Il avait reculé, et il vit son fils qui se laissait glisser le long de la planche.

Jim redescendit dans la cellule. Bob, adolescent long et mince, et qui semblait désarticulé comme un acrobate, passa sans trop de peine par la lucarne et rejoignit son père. Il défit le lien fixé à sa ceinture.

Tout cela n’avait pas duré deux minutes.

Le soleil avait dû disparaître derrière les hautes maisons voisines, l’ombre était plus lourde au creux de la cellule, et c’est à peine si Jim distinguait les traits de son fils.

Il murmura :

— Pas de bruit… le gardien est là…

Il appuya sa main sur l’épaule de Bob, le poussa à un endroit où on ne pouvait pas le voir de la grille et chuchota d’une voix brève et dure :

— Qu’est-ce que tu veux ?… Pourquoi es-tu venu ? Parle…
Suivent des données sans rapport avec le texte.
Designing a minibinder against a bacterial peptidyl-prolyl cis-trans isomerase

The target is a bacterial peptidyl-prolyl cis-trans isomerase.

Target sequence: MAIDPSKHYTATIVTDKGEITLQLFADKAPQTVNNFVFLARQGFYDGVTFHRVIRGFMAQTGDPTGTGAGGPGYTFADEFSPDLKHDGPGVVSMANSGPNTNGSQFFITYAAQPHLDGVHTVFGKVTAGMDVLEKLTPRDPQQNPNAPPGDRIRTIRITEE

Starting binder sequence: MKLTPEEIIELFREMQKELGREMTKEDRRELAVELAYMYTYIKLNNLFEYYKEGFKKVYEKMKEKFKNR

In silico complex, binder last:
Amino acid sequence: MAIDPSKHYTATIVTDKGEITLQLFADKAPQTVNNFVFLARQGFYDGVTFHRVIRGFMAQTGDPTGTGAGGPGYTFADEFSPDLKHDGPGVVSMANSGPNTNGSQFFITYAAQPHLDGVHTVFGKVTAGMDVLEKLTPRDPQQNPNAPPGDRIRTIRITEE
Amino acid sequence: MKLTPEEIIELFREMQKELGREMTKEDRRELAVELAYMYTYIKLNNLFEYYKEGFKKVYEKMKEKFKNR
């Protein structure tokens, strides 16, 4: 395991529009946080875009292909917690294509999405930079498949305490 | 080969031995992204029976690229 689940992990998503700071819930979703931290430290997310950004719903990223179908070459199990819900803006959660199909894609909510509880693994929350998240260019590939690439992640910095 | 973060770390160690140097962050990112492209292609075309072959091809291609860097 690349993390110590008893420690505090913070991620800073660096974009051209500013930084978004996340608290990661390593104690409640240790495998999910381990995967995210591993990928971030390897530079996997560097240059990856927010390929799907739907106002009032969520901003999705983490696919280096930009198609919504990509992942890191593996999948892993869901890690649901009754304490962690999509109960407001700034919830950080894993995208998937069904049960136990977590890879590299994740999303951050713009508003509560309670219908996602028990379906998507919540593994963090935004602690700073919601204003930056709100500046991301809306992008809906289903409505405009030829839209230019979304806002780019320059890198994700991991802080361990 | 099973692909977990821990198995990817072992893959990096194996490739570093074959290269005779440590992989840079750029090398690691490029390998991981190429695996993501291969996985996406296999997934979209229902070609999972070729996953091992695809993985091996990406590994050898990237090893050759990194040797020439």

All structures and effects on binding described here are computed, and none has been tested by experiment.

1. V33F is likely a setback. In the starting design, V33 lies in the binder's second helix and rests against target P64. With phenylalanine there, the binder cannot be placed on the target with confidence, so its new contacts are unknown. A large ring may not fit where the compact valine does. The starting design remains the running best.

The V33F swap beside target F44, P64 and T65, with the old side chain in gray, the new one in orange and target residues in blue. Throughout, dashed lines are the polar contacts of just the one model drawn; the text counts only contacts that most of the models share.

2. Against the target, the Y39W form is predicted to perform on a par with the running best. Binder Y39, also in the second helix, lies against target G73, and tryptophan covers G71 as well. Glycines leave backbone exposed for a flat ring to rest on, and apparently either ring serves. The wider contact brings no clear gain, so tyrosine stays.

Bob subissait la réaction de son effort excessif et du danger couru.

Peut-être aussi avait-il peur de son père. Il était blafard et haletait. Enfin, il commença un récit gémissant de son entreprise. Il avait eu l’idée, « avec un de ses amis », de monter sur le toit de l’immeuble voisin ; il avait hésité en face des lucarnes…

— Je ne savais pas laquelle c’était… Et comment t’avertir ? Trois fois, nous sommes venus…

Jim l’interrompit :

— Cesse de baliverner. Parle… Pourquoi es-tu venu ? Que veux-tu de moi ?…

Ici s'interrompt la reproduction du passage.